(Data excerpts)
※ ※ ※

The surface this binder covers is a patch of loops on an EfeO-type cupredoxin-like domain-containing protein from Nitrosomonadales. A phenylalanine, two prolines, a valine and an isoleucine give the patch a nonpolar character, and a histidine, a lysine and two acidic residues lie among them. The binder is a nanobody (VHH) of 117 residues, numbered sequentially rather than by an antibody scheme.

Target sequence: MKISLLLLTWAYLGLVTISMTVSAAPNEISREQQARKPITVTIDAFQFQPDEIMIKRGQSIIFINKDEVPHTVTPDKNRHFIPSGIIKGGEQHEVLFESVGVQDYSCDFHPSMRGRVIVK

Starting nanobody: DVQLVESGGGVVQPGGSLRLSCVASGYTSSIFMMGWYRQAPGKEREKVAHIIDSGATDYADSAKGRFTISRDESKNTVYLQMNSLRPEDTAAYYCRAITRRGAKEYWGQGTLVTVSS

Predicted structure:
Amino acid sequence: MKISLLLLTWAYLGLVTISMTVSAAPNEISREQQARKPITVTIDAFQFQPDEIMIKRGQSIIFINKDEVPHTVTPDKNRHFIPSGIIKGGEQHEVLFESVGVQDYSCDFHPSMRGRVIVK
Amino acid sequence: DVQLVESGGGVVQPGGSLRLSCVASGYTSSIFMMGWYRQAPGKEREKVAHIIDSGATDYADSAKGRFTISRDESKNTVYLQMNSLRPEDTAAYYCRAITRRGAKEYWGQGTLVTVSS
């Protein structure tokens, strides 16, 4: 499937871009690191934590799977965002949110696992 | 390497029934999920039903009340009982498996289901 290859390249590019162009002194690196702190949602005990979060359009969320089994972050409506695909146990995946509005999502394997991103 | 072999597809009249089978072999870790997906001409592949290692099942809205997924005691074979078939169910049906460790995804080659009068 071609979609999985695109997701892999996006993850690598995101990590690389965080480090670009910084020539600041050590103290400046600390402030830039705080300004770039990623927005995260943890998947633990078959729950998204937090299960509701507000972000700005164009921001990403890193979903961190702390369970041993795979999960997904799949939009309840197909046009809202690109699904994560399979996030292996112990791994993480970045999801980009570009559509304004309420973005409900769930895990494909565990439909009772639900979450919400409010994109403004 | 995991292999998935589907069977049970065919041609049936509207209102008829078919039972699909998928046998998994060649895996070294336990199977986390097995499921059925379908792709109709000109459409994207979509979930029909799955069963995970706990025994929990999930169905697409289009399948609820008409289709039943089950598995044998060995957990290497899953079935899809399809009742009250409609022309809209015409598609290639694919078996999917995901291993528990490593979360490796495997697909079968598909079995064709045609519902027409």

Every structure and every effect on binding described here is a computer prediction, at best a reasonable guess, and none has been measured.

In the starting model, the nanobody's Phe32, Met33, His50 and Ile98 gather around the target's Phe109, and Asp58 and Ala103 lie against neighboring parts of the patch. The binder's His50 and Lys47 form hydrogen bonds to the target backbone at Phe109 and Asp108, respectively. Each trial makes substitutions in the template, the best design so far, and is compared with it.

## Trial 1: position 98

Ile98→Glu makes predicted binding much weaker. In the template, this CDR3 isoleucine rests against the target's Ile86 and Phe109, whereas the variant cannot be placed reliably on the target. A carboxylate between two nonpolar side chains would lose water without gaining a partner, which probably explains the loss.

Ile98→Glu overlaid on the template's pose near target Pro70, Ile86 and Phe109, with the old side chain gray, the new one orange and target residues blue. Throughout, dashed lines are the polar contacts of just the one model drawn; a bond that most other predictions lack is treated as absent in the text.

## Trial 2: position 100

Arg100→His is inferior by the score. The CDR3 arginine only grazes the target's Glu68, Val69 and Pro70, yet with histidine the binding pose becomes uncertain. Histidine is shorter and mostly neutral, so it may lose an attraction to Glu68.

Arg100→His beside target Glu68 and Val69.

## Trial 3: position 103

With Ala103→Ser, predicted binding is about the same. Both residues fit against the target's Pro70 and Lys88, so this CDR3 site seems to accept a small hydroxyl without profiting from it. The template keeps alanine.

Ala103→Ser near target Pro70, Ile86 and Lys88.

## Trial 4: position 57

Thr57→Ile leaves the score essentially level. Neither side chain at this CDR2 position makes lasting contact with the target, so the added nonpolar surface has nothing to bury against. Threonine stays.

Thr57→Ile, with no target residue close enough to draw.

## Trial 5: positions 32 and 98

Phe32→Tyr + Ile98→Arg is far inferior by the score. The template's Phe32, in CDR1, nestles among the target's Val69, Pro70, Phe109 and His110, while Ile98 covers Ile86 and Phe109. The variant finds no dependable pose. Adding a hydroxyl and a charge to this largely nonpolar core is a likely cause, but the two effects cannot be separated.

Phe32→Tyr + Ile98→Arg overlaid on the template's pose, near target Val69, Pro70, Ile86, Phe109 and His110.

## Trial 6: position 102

※ ※ ※

**WHAT THE TASK ASKS**: Scan the entries for the word "among". Report each line that has it.

**RESPONSE TO THIS EXERCISE**:
The surface this binder covers is a patch of loops on an EfeO-type cupredoxin-like domain-containing protein from Nitrosomonadales. A phenylalanine, two prolines, a valine and an isoleucine give the patch a nonpolar character, and a histidine, a lysine and two acidic residues lie among them. The binder is a nanobody (VHH) of 117 residues, numbered sequentially rather than by an antibody scheme.
Phe32→Tyr + Ile98→Arg is far inferior by the score. The template's Phe32, in CDR1, nestles among the target's Val69, Pro70, Phe109 and His110, while Ile98 covers Ile86 and Phe109. The variant finds no dependable pose. Adding a hydroxyl and a charge to this largely nonpolar core is a likely cause, but the two effects cannot be separated.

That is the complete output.